At first glance, the results are both concerning and surprising. The last 40 years seem to have seen a slow but significant sperm slump among American and other Western men. The studies recorded an average annual decrease of 1.6 percent, yielding a total loss of 59.3 percent over the 38-year study period.

The same could not be said for men in the "Other" group, whose sperm count appeared to experience no significant change.

The authors of the current paper seem alarmed by their own findings.

"The fact that the decline is seen in Western countries strongly suggests that chemicals in commerce are playing a causal role in this trend," co-author Shanna Swan of the Icahn School of Medicine at Mount Sinai told New Scientist.

Swan and her colleagues did not look into any possible causes of the decrease but believe it could be a sign of overall declining health in the West.

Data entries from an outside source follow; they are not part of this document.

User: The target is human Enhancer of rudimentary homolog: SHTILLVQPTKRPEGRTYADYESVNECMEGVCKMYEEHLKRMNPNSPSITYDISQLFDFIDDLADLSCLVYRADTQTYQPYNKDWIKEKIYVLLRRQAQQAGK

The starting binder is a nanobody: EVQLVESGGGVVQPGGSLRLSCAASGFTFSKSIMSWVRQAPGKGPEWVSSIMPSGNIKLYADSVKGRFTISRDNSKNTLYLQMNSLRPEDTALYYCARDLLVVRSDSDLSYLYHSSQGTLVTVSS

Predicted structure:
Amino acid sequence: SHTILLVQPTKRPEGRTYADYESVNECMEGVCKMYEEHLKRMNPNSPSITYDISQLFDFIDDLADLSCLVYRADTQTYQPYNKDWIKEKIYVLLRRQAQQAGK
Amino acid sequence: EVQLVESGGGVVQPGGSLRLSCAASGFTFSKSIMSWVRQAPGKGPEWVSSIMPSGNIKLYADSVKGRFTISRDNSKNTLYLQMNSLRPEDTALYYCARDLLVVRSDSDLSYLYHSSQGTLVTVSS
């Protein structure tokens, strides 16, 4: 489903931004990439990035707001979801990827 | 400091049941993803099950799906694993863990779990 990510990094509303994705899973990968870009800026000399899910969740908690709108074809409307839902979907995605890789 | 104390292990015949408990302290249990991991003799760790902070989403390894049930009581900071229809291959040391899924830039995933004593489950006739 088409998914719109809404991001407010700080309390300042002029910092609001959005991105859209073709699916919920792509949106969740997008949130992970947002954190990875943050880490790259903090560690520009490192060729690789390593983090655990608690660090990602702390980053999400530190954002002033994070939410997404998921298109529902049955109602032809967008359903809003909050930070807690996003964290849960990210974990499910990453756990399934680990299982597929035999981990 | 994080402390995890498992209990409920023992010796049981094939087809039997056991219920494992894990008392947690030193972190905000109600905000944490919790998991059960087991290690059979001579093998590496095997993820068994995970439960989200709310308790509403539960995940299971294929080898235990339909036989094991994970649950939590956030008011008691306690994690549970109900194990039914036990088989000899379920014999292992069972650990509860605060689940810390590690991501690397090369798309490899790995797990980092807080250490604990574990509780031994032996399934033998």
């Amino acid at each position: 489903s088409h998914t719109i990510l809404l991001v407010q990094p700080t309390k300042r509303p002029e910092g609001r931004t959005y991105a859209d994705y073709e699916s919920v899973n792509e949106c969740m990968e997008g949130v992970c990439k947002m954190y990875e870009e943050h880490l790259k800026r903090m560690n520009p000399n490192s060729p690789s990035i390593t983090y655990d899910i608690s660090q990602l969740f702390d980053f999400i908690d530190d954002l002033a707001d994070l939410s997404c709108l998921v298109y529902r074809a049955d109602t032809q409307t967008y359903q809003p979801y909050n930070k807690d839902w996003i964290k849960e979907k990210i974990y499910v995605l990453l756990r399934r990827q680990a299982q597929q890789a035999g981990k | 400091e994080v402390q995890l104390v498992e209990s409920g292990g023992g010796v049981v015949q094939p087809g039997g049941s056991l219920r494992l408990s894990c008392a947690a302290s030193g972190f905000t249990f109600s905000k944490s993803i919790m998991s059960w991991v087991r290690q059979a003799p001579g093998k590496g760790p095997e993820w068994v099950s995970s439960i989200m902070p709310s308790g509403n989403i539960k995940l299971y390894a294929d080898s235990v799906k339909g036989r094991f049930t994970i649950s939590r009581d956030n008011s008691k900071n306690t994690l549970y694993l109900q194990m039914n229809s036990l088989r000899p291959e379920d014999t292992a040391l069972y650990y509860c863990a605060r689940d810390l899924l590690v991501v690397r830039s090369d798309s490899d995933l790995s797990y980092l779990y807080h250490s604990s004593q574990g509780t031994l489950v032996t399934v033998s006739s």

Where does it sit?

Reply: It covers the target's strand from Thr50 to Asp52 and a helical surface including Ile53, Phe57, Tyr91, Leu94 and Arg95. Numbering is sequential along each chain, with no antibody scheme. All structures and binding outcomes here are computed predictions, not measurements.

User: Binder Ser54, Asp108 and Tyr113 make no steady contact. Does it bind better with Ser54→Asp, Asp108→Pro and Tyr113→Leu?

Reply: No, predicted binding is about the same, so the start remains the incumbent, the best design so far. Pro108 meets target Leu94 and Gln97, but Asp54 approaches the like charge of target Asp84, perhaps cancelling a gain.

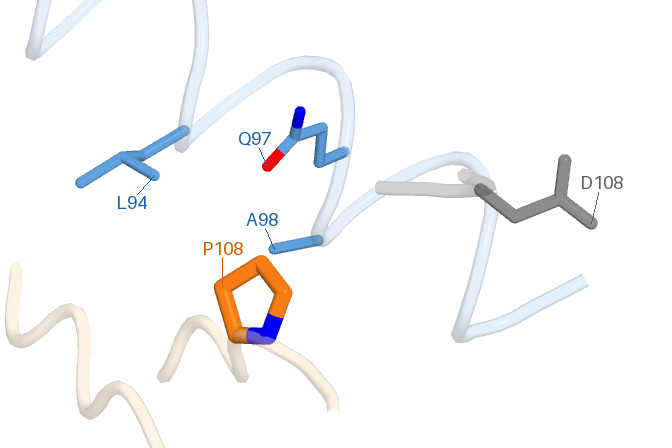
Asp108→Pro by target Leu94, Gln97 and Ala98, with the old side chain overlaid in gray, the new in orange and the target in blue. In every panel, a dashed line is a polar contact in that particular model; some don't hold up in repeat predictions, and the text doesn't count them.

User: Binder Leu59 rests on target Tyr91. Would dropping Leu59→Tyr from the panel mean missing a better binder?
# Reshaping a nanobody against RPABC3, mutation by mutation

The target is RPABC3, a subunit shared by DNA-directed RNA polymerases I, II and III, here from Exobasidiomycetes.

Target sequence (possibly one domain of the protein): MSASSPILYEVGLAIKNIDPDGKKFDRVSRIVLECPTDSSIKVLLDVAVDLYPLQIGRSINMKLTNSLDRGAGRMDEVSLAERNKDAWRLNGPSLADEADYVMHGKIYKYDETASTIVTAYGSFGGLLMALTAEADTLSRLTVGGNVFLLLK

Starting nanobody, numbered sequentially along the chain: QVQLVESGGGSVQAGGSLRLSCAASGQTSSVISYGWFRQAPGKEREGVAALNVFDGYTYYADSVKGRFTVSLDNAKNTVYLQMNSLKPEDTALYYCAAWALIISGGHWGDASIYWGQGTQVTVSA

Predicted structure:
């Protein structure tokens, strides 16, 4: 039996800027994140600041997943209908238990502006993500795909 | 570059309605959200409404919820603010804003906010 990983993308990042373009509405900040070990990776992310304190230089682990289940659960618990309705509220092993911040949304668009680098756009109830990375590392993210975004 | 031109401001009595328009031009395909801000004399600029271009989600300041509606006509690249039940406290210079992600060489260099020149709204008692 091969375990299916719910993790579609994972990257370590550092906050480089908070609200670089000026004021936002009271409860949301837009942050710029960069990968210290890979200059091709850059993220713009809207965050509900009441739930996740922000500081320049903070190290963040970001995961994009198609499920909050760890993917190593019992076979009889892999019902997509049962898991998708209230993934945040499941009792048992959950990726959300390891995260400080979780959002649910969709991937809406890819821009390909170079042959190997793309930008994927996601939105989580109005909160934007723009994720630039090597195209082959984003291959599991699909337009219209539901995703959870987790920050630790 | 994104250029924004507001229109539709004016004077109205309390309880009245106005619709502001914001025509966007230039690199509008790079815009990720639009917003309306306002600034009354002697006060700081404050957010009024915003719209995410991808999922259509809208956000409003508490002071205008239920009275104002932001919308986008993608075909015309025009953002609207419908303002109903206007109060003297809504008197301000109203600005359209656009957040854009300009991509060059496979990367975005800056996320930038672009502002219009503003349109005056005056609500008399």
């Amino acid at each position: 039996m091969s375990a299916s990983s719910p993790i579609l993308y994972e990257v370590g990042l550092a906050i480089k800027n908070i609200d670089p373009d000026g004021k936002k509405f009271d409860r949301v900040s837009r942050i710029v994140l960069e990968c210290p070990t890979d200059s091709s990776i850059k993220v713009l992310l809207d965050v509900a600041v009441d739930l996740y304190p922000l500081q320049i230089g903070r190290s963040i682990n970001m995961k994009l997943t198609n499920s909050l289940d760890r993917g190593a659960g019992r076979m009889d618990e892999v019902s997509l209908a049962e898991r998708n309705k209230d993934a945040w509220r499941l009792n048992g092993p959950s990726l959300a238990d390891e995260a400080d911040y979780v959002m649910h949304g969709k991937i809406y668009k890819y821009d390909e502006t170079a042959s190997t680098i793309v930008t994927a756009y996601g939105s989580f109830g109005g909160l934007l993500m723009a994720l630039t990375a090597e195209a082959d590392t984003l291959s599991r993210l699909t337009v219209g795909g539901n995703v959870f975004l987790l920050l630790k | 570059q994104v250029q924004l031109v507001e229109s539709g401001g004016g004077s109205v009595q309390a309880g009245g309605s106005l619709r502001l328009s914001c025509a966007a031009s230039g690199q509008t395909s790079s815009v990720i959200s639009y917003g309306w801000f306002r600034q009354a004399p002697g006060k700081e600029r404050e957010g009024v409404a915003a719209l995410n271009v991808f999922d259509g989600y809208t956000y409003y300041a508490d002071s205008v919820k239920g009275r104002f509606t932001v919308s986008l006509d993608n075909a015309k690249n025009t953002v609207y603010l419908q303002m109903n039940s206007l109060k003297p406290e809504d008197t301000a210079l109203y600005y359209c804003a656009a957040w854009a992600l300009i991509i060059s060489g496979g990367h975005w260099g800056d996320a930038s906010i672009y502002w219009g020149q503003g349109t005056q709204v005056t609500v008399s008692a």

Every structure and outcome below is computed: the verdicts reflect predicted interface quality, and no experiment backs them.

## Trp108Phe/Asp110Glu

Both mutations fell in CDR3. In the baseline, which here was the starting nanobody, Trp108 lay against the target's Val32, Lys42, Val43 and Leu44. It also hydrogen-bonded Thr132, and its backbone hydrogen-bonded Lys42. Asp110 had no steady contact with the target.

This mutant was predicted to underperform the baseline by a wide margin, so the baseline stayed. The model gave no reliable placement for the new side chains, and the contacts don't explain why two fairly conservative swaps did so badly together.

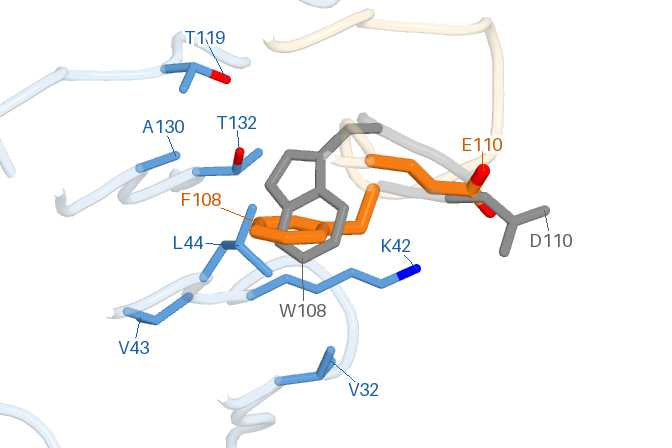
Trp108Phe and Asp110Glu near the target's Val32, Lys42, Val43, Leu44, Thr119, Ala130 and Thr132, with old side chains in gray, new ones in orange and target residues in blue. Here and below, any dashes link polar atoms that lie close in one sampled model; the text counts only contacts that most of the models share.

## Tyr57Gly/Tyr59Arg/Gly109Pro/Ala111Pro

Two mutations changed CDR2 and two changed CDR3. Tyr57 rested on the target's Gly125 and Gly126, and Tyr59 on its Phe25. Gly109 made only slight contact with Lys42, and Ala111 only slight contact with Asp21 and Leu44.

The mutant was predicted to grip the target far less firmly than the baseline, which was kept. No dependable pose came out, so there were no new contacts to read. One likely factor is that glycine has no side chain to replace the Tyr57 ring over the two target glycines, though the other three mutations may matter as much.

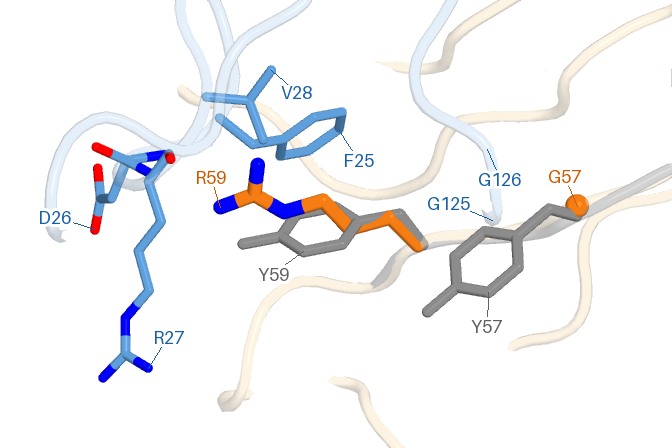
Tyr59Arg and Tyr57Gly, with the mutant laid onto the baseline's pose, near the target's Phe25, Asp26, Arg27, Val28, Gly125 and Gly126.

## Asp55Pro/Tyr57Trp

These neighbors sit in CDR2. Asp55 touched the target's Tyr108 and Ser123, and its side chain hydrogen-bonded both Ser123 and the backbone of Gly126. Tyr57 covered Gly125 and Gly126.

"A decline in sperm count might be considered as a 'canary in the coal mine' for male health across the lifespan," they write. "Our report of a continuing and robust decline should, therefore, trigger research into its causes, aiming for prevention."

But before we all freak out, it's important to consider other elements that could be influencing these results. First, the sperm samples were not distributed evenly across all 50 nations. Only 16 percent of samples came from North America, and there were far fewer studies on the "Other" group overall; it's possible that sperm populations in South America, Asia, and Africa are experiencing the same slow decline.

Second, these studies measured sperm count—not sperm quality.

Third, and most importantly, even with the decrease, the global average sperm count remains within normal range. While a downturn means that more men's count may fall beneath ideal levels, we’re hardly facing a worldwide sperm shortage. Let's take this situation one drop at a time.